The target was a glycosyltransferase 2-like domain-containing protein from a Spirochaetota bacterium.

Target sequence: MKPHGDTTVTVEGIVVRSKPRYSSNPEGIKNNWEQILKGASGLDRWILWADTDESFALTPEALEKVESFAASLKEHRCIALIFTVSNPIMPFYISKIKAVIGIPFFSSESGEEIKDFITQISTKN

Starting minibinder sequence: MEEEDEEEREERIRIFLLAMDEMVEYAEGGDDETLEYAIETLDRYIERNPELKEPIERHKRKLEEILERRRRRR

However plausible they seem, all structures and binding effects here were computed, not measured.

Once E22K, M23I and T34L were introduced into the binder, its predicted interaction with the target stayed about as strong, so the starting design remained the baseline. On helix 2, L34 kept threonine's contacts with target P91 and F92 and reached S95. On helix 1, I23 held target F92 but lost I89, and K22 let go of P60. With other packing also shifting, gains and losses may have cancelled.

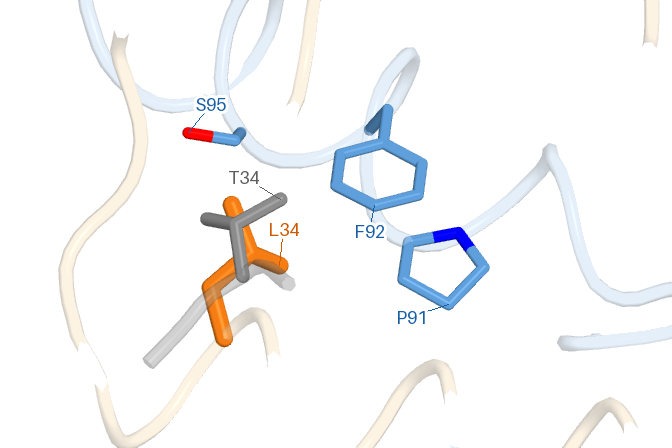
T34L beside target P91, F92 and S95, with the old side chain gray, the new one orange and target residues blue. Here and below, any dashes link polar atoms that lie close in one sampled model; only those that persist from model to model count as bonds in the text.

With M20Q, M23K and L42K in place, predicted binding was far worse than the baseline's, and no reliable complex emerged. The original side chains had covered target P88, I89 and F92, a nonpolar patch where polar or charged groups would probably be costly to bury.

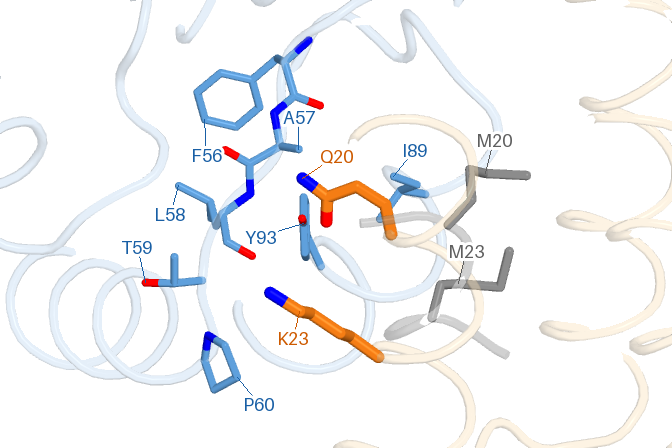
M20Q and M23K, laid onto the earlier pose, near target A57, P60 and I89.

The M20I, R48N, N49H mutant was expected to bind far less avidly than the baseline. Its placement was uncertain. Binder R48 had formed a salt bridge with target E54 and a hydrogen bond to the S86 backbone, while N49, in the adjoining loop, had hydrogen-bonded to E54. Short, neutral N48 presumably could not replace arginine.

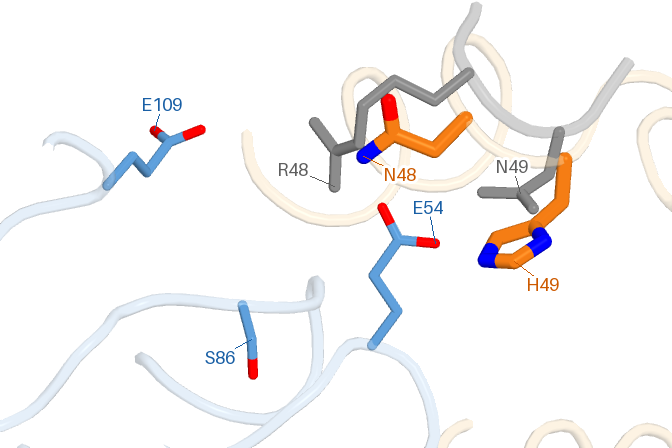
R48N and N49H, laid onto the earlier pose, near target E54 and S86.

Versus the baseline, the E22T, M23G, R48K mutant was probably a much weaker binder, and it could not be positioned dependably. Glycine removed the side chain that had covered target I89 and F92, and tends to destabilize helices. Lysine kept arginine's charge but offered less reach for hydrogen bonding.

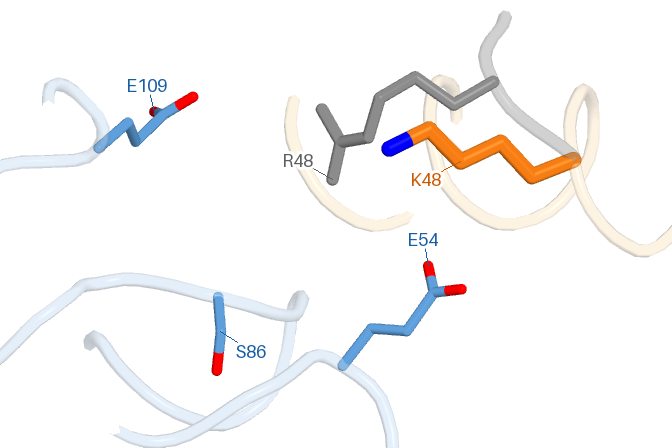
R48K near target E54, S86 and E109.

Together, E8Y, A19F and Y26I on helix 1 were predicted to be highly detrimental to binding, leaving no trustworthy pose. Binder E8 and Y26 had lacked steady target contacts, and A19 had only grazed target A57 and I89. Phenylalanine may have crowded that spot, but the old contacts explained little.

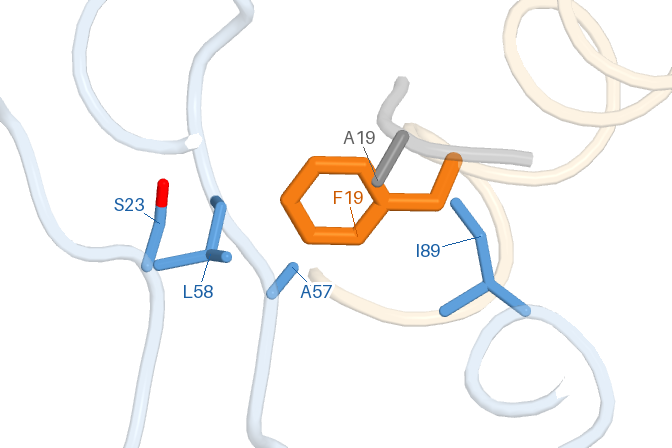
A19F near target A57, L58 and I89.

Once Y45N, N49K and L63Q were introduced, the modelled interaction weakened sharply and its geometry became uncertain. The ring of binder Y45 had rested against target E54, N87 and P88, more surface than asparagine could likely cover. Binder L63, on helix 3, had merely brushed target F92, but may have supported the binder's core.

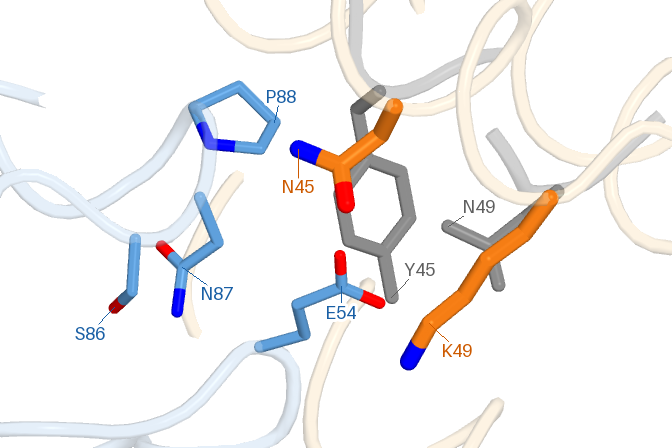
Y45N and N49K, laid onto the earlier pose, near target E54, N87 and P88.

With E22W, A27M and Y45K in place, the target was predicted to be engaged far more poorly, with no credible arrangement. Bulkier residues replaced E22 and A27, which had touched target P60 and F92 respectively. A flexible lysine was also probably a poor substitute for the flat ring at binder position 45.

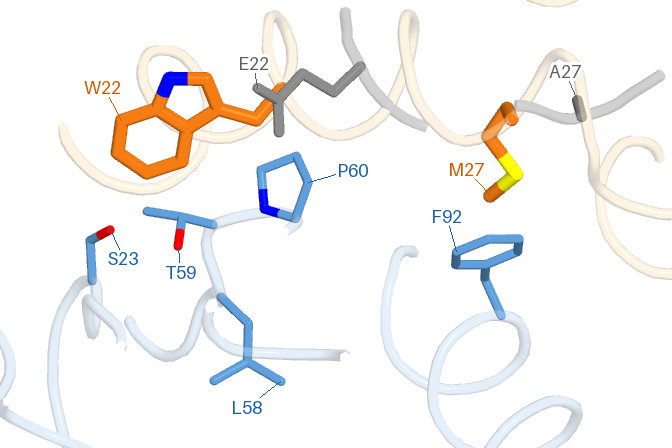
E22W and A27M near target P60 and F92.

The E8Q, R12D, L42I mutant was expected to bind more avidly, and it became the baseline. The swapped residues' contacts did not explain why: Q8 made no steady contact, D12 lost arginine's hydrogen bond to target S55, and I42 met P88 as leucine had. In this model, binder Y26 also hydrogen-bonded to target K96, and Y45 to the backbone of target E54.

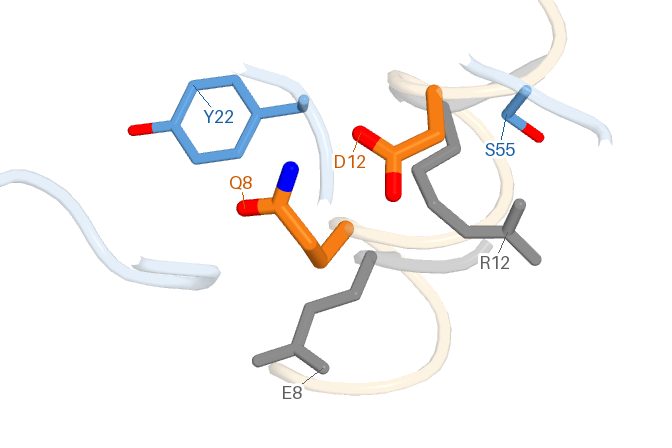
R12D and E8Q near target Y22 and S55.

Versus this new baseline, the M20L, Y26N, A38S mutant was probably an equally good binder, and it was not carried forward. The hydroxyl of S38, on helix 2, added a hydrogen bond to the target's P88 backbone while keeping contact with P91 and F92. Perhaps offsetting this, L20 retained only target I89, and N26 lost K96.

##########

Assignment -
Copy all of the listing word for word, minus the images.

Answer -
The target was a glycosyltransferase 2-like domain-containing protein from a Spirochaetota bacterium.

Target sequence: MKPHGDTTVTVEGIVVRSKPRYSSNPEGIKNNWEQILKGASGLDRWILWADTDESFALTPEALEKVESFAASLKEHRCIALIFTVSNPIMPFYISKIKAVIGIPFFSSESGEEIKDFITQISTKN

Starting minibinder sequence: MEEEDEEEREERIRIFLLAMDEMVEYAEGGDDETLEYAIETLDRYIERNPELKEPIERHKRKLEEILERRRRRR

However plausible they seem, all structures and binding effects here were computed, not measured.

Once E22K, M23I and T34L were introduced into the binder, its predicted interaction with the target stayed about as strong, so the starting design remained the baseline. On helix 2, L34 kept threonine's contacts with target P91 and F92 and reached S95. On helix 1, I23 held target F92 but lost I89, and K22 let go of P60. With other packing also shifting, gains and losses may have cancelled.

T34L beside target P91, F92 and S95, with the old side chain gray, the new one orange and target residues blue. Here and below, any dashes link polar atoms that lie close in one sampled model; only those that persist from model to model count as bonds in the text.

With M20Q, M23K and L42K in place, predicted binding was far worse than the baseline's, and no reliable complex emerged. The original side chains had covered target P88, I89 and F92, a nonpolar patch where polar or charged groups would probably be costly to bury.

M20Q and M23K, laid onto the earlier pose, near target A57, P60 and I89.

The M20I, R48N, N49H mutant was expected to bind far less avidly than the baseline. Its placement was uncertain. Binder R48 had formed a salt bridge with target E54 and a hydrogen bond to the S86 backbone, while N49, in the adjoining loop, had hydrogen-bonded to E54. Short, neutral N48 presumably could not replace arginine.

R48N and N49H, laid onto the earlier pose, near target E54 and S86.

Versus the baseline, the E22T, M23G, R48K mutant was probably a much weaker binder, and it could not be positioned dependably. Glycine removed the side chain that had covered target I89 and F92, and tends to destabilize helices. Lysine kept arginine's charge but offered less reach for hydrogen bonding.

R48K near target E54, S86 and E109.

Together, E8Y, A19F and Y26I on helix 1 were predicted to be highly detrimental to binding, leaving no trustworthy pose. Binder E8 and Y26 had lacked steady target contacts, and A19 had only grazed target A57 and I89. Phenylalanine may have crowded that spot, but the old contacts explained little.

A19F near target A57, L58 and I89.

Once Y45N, N49K and L63Q were introduced, the modelled interaction weakened sharply and its geometry became uncertain. The ring of binder Y45 had rested against target E54, N87 and P88, more surface than asparagine could likely cover. Binder L63, on helix 3, had merely brushed target F92, but may have supported the binder's core.

Y45N and N49K, laid onto the earlier pose, near target E54, N87 and P88.

With E22W, A27M and Y45K in place, the target was predicted to be engaged far more poorly, with no credible arrangement. Bulkier residues replaced E22 and A27, which had touched target P60 and F92 respectively. A flexible lysine was also probably a poor substitute for the flat ring at binder position 45.

E22W and A27M near target P60 and F92.

The E8Q, R12D, L42I mutant was expected to bind more avidly, and it became the baseline. The swapped residues' contacts did not explain why: Q8 made no steady contact, D12 lost arginine's hydrogen bond to target S55, and I42 met P88 as leucine had. In this model, binder Y26 also hydrogen-bonded to target K96, and Y45 to the backbone of target E54.

R12D and E8Q near target Y22 and S55.

Versus this new baseline, the M20L, Y26N, A38S mutant was probably an equally good binder, and it was not carried forward. The hydroxyl of S38, on helix 2, added a hydrogen bond to the target's P88 backbone while keeping contact with P91 and F92. Perhaps offsetting this, L20 retained only target I89, and N26 lost K96.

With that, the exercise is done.